U.S. policymakers have put China and chips in the same category, a basket likely labeled “deny at all costs.” The administration of President Joe Biden has tried to put roadblocks in the way of U.S. companies making deals with China-based firms, but it’s reportedly even more severe than that. A recent Bloomberg report showed that the U.S. was drafting up contingency plans that could include evacuating Taiwan’s chip engineers and even considered hypotheticals of putting troops on the ground.
But one aspect of all the war games is the few war wonks who have advocated that the U.S. threaten to destroy TSMC facilities if China were to move in. A paper published in the Army War College Quarterly last year mentioned a “scorched-earth strategy that would render Taiwan not just unattractive… but positively costly to maintain.” Bloomberg cites one former Pentagon official who also advocated for Biden to come up with a plan to bomb TSMC.

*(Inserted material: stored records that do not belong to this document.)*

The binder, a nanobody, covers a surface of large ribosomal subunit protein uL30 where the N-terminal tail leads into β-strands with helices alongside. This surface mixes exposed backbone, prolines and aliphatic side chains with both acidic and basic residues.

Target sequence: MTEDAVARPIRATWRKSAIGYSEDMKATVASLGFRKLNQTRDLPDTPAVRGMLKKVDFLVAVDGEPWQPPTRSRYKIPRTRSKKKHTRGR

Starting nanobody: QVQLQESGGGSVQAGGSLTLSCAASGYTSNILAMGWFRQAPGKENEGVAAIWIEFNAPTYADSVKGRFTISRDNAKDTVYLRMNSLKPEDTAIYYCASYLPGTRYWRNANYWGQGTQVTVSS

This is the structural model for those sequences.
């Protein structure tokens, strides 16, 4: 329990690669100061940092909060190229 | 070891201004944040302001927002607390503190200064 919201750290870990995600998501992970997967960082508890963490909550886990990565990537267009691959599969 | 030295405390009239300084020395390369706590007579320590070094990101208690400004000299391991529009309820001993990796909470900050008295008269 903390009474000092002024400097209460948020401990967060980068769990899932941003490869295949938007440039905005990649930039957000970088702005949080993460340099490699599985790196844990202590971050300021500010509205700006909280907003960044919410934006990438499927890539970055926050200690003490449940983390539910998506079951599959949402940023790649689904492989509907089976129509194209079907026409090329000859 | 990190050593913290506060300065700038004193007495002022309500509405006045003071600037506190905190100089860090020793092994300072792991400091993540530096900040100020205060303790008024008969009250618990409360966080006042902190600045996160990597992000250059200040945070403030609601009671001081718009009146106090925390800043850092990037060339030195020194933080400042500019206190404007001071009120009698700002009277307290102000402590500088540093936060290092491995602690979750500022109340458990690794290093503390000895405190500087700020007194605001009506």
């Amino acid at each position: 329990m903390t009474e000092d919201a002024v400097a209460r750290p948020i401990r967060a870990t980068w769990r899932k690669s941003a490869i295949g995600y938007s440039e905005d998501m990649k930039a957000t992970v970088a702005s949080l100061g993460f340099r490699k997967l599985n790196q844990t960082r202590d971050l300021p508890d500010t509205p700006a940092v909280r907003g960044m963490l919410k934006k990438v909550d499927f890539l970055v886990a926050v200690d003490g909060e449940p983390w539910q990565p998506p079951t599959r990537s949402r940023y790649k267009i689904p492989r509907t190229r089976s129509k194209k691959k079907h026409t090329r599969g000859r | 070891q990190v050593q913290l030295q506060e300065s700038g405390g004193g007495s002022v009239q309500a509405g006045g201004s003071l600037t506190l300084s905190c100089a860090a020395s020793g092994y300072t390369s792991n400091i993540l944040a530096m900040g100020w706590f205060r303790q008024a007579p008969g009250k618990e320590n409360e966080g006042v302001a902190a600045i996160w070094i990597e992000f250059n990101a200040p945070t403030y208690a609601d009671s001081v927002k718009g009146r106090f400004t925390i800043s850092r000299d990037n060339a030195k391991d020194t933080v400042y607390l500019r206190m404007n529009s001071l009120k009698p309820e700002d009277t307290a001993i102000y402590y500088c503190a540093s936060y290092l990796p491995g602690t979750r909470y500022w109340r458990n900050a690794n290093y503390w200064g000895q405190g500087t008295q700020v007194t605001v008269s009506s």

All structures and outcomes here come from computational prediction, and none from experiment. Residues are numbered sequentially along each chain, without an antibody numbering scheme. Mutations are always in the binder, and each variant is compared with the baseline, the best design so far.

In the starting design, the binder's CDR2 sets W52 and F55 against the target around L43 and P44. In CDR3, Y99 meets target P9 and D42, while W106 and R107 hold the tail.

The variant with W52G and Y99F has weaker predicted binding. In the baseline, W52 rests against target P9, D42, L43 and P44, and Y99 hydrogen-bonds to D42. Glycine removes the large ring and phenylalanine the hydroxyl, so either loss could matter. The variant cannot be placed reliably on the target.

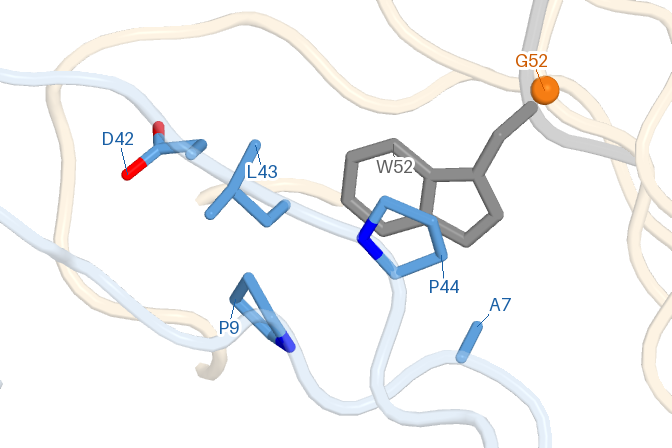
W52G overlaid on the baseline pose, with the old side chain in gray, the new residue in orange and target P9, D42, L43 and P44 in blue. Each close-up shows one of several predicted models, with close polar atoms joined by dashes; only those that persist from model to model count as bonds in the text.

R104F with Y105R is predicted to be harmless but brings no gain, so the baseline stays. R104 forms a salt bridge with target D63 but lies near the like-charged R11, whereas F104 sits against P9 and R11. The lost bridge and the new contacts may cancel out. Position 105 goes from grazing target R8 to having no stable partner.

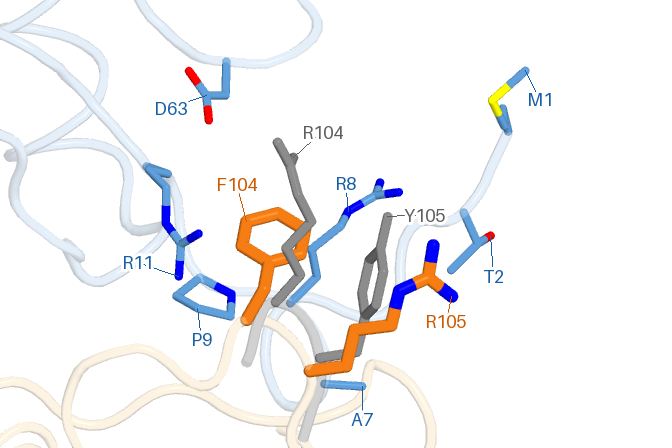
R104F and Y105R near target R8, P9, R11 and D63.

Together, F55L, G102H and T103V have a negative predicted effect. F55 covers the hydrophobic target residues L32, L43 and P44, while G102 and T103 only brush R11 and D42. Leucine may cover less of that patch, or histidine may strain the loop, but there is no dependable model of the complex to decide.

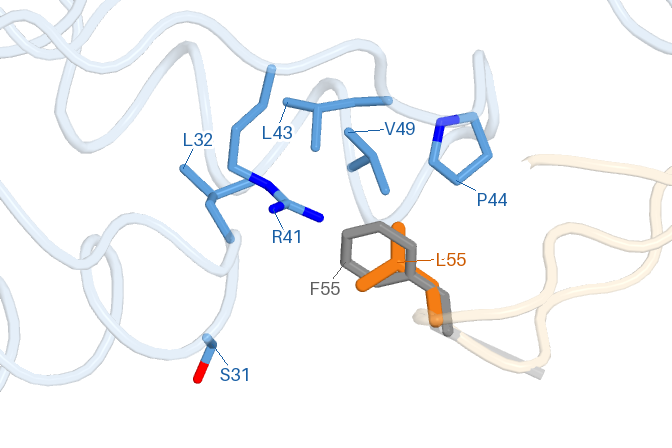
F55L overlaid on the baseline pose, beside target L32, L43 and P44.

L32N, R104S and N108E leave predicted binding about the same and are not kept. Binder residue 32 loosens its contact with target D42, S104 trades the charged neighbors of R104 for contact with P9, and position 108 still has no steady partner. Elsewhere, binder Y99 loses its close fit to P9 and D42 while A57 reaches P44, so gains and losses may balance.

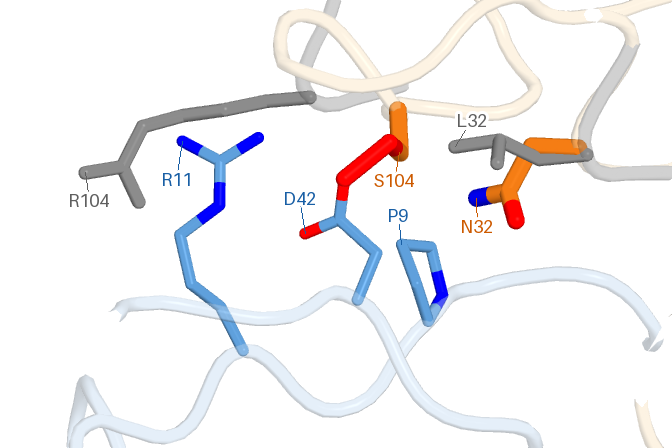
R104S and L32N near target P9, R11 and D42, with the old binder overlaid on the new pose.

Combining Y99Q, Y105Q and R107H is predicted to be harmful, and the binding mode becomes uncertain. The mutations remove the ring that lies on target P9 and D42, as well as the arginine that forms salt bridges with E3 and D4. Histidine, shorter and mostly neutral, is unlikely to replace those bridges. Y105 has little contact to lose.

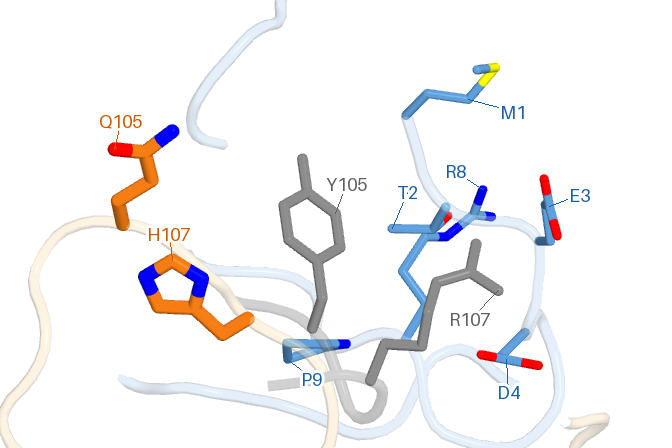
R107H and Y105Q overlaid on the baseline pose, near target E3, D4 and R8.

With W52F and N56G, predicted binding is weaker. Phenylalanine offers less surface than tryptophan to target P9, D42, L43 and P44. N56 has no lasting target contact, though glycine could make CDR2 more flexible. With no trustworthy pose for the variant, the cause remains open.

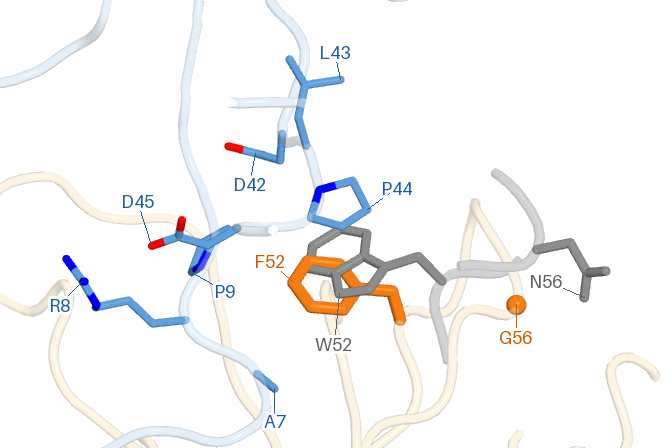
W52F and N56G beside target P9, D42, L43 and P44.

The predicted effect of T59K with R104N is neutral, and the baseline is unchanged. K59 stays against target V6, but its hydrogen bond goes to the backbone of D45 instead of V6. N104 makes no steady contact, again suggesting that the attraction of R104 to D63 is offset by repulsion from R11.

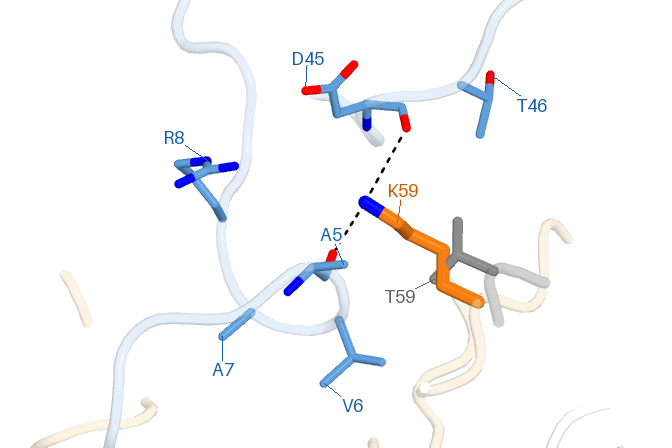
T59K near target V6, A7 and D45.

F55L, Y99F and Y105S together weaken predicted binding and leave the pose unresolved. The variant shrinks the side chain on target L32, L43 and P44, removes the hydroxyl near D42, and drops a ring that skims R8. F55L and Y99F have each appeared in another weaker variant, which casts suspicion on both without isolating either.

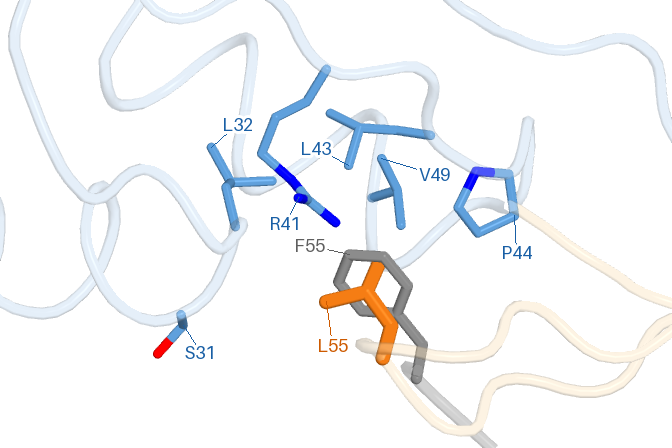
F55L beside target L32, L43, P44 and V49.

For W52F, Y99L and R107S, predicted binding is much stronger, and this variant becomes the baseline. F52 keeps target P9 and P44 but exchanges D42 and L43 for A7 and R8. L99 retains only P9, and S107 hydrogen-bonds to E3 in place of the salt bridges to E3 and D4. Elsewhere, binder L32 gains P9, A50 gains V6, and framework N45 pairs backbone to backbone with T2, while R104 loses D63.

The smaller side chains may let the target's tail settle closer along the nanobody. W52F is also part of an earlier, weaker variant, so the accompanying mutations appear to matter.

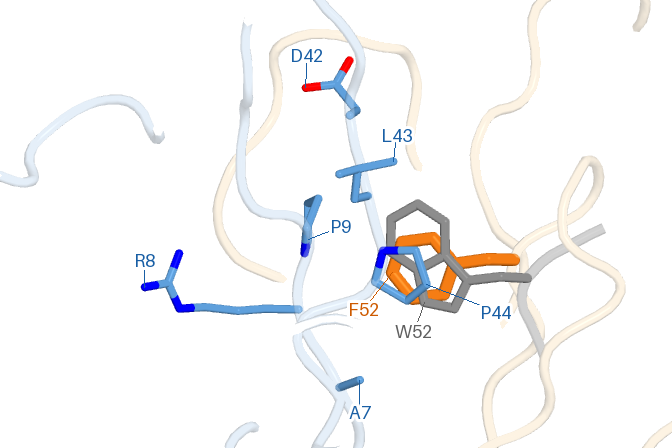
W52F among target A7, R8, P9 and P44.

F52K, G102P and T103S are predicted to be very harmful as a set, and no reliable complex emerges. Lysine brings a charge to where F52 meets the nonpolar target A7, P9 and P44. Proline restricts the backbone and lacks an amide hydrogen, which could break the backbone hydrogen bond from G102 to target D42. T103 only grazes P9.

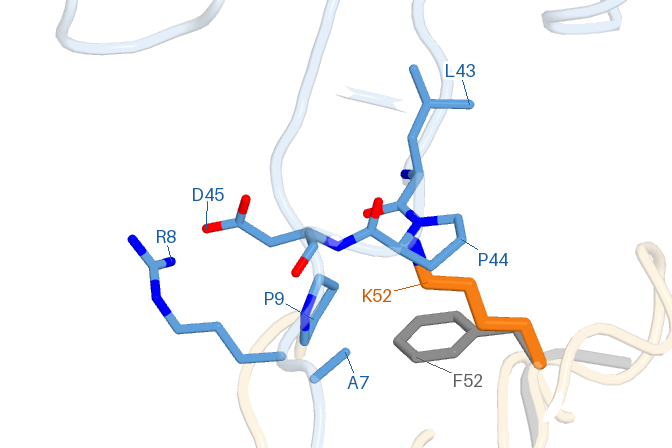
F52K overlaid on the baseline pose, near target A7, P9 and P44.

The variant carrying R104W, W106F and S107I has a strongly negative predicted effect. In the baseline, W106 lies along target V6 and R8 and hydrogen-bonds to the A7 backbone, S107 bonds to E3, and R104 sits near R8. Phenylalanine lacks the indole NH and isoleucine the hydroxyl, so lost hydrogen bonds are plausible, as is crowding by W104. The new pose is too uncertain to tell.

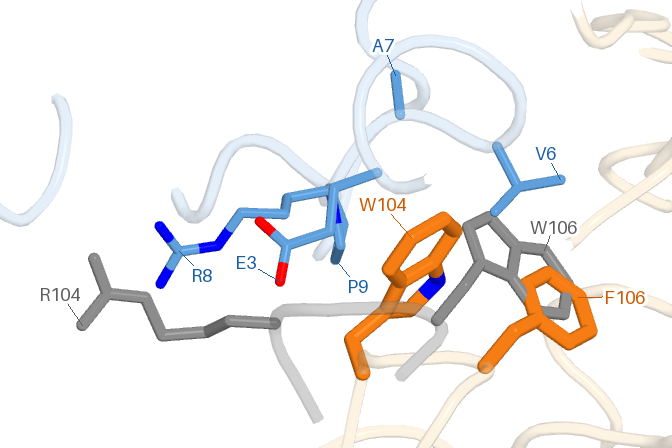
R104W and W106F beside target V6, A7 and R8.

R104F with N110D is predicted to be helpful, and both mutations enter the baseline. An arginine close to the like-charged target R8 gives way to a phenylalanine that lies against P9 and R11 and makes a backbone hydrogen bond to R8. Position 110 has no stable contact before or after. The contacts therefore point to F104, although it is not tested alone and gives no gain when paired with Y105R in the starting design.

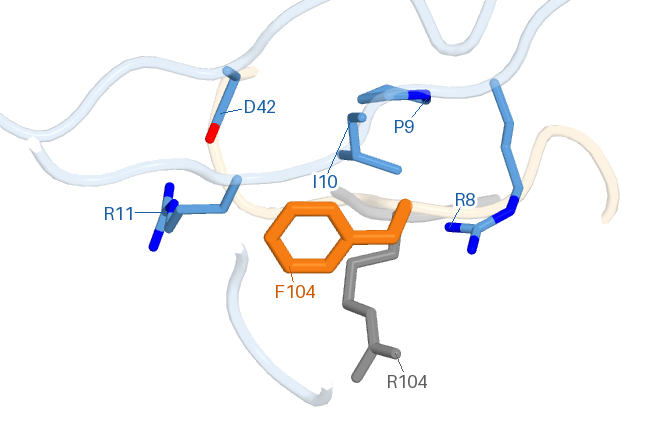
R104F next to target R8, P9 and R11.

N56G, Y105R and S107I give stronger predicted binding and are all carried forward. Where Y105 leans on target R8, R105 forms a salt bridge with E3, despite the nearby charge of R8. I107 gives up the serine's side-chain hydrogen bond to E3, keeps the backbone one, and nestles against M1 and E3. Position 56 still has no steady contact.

Of course, those are just a few voices in a very crowded and loud room, but the old children’s sandbox rules of “if I can’t have it, then nobody can” have attracted enough attention that Taiwan’s military officials apparently made a response.
While speaking to Taiwan’s parliament on Wednesday, the country’s National Security Bureau Director-General Chen Ming-tong reportedly said “even if China got a hold of the golden hen, it won’t be able to lay golden eggs.”

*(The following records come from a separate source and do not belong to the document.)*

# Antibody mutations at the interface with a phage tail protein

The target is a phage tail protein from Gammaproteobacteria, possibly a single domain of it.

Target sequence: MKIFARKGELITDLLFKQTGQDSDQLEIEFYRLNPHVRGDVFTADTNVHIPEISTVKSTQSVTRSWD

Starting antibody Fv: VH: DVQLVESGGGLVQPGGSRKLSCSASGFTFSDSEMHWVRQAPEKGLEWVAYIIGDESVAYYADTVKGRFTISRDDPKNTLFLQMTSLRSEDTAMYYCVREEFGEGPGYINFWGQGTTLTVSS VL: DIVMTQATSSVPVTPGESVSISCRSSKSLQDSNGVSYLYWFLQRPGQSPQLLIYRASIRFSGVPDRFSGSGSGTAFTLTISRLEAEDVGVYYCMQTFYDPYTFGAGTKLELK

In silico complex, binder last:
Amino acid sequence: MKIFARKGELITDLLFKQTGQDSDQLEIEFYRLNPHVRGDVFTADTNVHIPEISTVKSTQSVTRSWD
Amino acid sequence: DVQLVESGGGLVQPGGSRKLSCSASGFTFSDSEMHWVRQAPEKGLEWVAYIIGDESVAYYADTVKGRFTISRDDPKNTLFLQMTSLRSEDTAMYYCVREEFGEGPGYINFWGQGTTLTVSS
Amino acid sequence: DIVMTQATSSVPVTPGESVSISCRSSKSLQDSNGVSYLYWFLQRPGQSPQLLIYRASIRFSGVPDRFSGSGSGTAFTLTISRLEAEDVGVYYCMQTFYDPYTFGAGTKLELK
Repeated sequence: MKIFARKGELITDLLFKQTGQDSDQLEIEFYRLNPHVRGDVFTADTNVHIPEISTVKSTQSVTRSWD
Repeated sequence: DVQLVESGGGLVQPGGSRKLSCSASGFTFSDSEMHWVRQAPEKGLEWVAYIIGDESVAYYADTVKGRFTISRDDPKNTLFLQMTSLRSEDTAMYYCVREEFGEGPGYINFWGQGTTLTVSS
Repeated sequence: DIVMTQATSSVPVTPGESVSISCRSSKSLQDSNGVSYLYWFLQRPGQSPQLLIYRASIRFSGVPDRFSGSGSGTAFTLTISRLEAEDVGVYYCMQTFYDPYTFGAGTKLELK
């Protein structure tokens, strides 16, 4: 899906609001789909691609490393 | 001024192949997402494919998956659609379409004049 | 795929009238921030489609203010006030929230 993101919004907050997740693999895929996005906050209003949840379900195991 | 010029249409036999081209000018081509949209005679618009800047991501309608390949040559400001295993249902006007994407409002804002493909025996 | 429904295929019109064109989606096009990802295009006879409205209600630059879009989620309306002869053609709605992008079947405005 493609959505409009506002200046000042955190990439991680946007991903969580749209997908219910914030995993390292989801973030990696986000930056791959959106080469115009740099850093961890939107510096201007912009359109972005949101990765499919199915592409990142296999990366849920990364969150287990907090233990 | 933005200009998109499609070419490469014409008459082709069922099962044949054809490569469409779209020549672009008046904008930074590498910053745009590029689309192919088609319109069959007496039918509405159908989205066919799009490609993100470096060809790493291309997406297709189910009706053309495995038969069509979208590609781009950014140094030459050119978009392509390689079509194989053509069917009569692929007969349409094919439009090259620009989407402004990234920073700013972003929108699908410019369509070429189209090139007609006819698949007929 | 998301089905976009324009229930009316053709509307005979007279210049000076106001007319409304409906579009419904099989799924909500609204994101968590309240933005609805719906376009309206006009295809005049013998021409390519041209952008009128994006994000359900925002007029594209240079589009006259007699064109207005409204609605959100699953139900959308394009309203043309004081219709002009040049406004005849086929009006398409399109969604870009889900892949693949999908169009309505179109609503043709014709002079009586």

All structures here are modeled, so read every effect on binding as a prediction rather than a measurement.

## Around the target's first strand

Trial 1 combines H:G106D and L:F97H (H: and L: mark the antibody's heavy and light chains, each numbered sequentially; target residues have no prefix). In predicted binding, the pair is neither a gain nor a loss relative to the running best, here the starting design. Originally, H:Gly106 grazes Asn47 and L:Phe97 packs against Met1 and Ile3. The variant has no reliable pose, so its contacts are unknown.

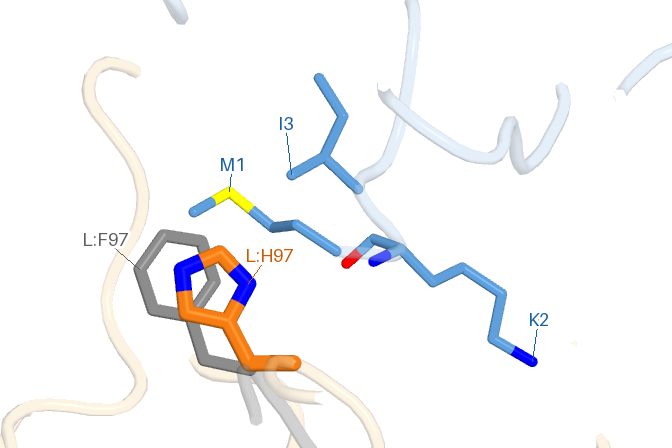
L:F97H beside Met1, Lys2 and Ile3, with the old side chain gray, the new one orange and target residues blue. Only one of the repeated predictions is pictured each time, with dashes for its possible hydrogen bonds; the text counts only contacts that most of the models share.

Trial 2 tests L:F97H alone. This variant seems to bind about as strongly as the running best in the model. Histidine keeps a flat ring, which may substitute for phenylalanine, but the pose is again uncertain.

What Chen is getting at is TSMC relies on global suppliers for its parts, and that in the event that China invades, global sanctions and trade restrictions would do enough to gum up the works. Or more specifically, ”without components or equipment like [ASML Holding, a Netherlands-based electronic supplier company] lithography equipment… there is no way TSMC can continue its production.”
More than that, the country’s defense minister Chiu Kuo-cheng reportedly said “there is no such plot” for the U.S. to start dropping bombs on TSMC factories if the country were invaded.
Chen further tried to tamp down on fears the U.S. is going to sap Taiwan’s top chipmaking minds from the country, calling those wargaming plans “just scenarios” while adding “If they understood TSMC’s ecosystem better, they would realize that it’s not as simple as they think. That’s why Intel can’t catch up with TSMC.”
TSMC is a major supplier of some of the biggest big tech powerhouses like Apple, and it’s often outpaced U.S.-based companies like Intel, a company which has also relied on the Taiwanese chipmaker for production. The U.S. has tried to fight against the possibility of China’s tech dominance with its recent $52 billion CHIPS+ bill meant to stimulate growth in the hometown electronics industry, though we could be many years out from feeling any actual impacts of new production facilities. The U.S., in the meantime, has restricted chipmakers and other electronics toolmakers from selling certain tech like AI training chips to China.
There has been more military posturing from China since House Speaker Nancy Pelosi took a diplomatic trip to Taiwan back in August. At the same time, TSMC is working to create a $12 billion chip plant in Arizona.